What do you think the Kosher Food Laws say regarding the following scenario: You cook a piece of meat in a meat cooking device. Then afterwards you remove the meat from the pot and wash it out until it is sparkling clean, and then you cook in the same pot a neutral food, let's say string beans for example, in this "meaty pot," this pot that was used just before for meat but is now clean. I ask -- Does the "neutral" food remain neutral? May the beans be eaten with milk?
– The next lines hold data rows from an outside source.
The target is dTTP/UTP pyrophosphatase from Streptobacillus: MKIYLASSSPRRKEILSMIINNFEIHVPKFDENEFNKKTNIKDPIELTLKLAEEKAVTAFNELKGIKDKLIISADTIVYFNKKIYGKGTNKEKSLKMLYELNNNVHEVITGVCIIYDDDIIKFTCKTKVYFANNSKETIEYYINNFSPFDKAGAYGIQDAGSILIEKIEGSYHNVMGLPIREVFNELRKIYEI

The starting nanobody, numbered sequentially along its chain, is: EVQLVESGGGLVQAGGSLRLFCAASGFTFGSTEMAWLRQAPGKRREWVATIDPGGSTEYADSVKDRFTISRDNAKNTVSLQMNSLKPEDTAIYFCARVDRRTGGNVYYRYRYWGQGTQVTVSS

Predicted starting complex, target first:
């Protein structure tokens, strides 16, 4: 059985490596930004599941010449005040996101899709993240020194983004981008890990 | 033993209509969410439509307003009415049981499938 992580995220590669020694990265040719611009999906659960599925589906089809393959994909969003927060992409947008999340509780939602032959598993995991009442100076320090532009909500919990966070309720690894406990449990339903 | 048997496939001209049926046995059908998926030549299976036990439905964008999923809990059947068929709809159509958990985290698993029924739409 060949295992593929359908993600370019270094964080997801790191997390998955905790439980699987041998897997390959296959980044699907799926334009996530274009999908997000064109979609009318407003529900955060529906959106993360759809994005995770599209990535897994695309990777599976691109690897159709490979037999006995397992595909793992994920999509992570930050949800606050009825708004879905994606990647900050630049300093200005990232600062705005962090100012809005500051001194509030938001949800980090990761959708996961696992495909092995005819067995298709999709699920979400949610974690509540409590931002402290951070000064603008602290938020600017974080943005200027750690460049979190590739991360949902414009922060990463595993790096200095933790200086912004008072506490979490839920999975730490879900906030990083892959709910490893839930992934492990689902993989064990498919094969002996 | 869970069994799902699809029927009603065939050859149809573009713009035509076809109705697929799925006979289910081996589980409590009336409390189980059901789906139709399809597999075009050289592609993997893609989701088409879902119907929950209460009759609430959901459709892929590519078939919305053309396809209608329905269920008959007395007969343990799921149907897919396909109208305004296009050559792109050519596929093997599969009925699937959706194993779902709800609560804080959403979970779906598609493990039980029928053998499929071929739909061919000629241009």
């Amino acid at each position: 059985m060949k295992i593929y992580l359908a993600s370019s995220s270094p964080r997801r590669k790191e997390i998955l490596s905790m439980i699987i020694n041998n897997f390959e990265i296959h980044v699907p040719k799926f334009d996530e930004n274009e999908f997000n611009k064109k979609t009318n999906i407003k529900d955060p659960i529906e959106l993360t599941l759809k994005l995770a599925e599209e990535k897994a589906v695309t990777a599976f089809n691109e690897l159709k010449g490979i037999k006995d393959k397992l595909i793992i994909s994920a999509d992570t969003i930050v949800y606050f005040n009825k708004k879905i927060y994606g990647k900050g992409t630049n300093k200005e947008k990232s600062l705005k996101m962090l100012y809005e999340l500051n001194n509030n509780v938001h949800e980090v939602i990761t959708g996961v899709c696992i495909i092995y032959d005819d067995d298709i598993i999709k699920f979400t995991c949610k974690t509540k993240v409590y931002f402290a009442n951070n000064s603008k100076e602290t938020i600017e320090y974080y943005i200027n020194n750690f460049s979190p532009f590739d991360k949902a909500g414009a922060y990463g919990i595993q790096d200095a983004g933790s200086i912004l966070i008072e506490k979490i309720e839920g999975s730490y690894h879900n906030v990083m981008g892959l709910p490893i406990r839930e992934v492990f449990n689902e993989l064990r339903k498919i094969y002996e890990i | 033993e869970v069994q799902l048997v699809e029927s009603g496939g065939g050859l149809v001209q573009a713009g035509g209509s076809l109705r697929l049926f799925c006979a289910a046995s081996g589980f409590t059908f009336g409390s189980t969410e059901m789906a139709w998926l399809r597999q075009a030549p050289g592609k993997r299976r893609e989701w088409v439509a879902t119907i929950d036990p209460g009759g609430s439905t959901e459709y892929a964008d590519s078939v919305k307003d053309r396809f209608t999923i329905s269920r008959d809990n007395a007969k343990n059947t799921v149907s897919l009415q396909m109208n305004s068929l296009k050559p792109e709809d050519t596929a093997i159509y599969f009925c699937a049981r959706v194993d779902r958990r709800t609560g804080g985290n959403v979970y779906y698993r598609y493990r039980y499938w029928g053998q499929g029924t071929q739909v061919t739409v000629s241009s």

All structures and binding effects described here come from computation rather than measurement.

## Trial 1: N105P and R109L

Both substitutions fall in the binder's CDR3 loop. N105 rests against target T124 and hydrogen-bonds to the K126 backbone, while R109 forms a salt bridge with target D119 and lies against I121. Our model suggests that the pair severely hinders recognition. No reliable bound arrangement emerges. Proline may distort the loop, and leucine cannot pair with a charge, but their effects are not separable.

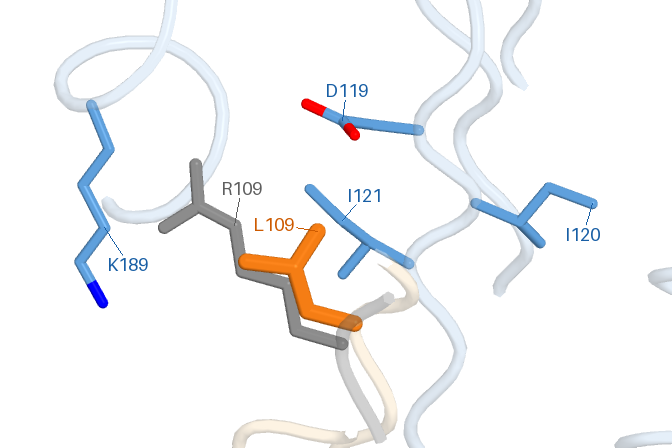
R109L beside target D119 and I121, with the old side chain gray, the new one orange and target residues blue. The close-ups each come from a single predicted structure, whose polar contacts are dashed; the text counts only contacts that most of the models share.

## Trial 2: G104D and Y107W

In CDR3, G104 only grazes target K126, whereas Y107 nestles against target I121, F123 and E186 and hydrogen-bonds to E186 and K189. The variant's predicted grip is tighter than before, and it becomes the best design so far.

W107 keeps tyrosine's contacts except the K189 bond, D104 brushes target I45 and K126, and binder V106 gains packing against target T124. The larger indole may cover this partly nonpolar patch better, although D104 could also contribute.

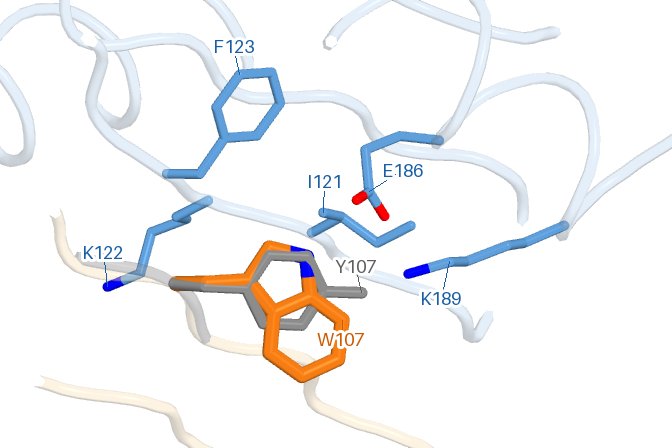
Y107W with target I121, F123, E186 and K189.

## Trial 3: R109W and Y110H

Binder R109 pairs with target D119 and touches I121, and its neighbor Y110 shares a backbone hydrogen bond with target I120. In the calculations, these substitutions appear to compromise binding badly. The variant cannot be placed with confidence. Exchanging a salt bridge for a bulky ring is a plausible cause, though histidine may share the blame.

This resulting food, the string beans, is called in the codes a "nat bar nat." Nat is an abbreviation for the words, in the expression of the Talmud, "that which gives (or transfers) taste." Bar means in the same language "the son of," therefore nat bar nat becomes "that which transfers taste which is the offspring of that which transfers taste." I explain: The meat didn't transfer its taste directly into the beans as if they would be in the scenario if they were cooked one with the other all together. Rather, the taste of the meat was absorbed into the walls of the pot, and then afterwards, in a second cooking, transferred the taste into the beans. This second level taste is obviously weaker. How does the the Jewish Bible and the Jewish codes relate to that weaker taste?

 

in such a case where the taste so much weakened, since it was absorbed into the walls of the pot and then afterwards when you cooked the beans the second time, it came out again, then we say like this: If the food that produced the taste was permitted food, the meat in the above example, then we say that such a weak taste doesn't have the strength to become a forbidden food if it happens afterwards that it becomes mixed with milk. I mean to say, the secondary taste isn't strong enough to create a new prohibition by virtue of its contact with milk. But, if the taste involved was from a prohibited food, for example donkey meat, first you cooked donkey meat in a pot and then after a thorough cleaning you cooked string beans, so the beans are forbidden as long as there remains any taste of the forbidden meat. Similarly, however not so obvious, if instead of cooking string beans in the meat pot you cooked milk, then the milk (and the pot) would become prohibited, because when the taste of the meat comes out it immediately strikes the milk and becomes forbidden food, meat and milk.